Location
- East Lane Wembley, Middlesex, HA0 3NT England 51°33′47″N 0°18′38″W﻿ / ﻿51.56308°N 0.31056°W

Information
- Type: Academy
- Motto: Achievement For All
- Established: 1934
- Department for Education URN: 138457 Tables
- Ofsted: Reports
- Headteacher: Thomas Best
- Gender: Coeducational
- Age: 11 to 18
- Enrolment: 1400
- Colours: Blue and Red and white
- Website: http://www.whtc.co.uk/

= Wembley High Technology College =

Wembley High Technology College (also known as WHTC) is a coeducational secondary school and sixth form with academy status, situated in Brent, a borough situated in Greater London, England. WHTC is part of Wembley Multi-Academy Trust.

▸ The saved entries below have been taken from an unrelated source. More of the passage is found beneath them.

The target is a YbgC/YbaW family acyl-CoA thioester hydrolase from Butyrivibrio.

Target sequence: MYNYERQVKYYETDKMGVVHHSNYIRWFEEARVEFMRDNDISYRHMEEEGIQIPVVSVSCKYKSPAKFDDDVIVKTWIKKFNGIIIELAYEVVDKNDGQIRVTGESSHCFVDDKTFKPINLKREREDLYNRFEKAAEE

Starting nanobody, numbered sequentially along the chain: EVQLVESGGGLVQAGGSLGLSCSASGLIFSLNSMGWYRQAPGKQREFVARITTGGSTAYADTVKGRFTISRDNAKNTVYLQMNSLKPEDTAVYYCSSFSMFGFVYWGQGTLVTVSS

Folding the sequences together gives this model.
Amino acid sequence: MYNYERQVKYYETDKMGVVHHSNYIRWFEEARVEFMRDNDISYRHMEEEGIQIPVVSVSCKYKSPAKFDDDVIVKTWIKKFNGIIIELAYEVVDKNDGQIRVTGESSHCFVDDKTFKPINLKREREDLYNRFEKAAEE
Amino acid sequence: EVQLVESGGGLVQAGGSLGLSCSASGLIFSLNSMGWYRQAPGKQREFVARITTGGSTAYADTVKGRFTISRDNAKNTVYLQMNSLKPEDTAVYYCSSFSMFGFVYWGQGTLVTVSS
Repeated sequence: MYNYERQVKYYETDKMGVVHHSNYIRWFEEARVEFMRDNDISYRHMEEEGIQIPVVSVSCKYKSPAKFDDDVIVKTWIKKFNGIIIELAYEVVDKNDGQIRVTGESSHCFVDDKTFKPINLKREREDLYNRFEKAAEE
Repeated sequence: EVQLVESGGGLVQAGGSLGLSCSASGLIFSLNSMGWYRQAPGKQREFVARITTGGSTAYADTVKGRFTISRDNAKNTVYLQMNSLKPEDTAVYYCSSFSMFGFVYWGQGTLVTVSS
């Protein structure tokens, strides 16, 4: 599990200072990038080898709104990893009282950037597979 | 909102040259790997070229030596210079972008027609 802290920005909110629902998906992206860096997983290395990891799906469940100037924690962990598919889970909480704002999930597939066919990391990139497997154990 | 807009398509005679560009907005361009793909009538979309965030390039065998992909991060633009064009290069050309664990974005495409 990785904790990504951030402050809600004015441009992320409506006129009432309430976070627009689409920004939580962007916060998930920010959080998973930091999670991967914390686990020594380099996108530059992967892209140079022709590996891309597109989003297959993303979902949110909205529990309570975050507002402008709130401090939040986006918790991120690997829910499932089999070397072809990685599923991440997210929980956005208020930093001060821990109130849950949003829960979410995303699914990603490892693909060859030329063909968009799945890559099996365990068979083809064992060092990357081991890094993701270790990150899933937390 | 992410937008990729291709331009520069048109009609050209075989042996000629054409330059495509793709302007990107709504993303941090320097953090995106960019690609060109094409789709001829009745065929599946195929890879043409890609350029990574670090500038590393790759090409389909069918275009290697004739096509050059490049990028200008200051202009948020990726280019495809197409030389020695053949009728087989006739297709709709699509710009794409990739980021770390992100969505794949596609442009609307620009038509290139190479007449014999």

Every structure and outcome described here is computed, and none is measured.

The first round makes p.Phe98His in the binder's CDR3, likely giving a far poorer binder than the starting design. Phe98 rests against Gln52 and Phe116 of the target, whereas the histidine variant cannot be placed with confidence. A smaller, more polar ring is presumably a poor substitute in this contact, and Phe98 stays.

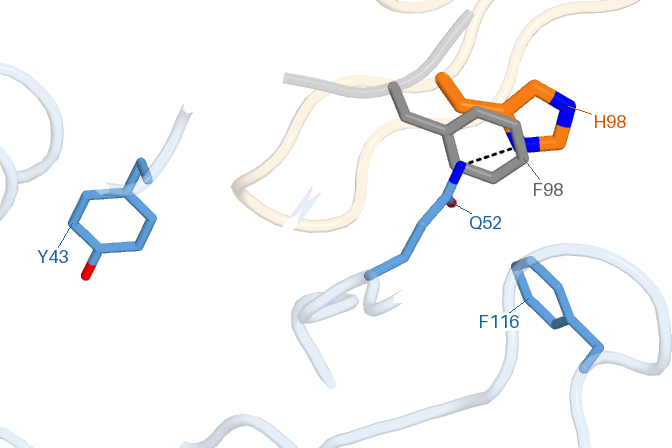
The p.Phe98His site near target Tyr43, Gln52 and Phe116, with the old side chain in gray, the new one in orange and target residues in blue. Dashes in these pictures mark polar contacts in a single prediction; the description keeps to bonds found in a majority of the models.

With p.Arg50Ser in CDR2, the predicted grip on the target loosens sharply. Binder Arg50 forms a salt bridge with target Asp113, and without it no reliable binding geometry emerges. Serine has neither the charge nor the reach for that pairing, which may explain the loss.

The CEO is Beth Ragheb.

Formerly called East Lane County Secondary school since 1934, then Wembley High School from 1979, Wembley High Technology College was established in 2003 and is a popular and heavily oversubscribed secondary school. Tom Best is the current headteacher. Wembley High was assessed as 'Outstanding' by Ofsted and has achieved one of the top results in Brent . The Chair of Governors is Mr Alan McDougall, and the school's ward is located at Northwick Park.

The college has recently improved facilities, adding a new science block, maths block, 6th form block, several astroturf pitches, and a new hall. The school converted to academy status in August 2012 and joined Wembley Multi-Academy Trust in 2016.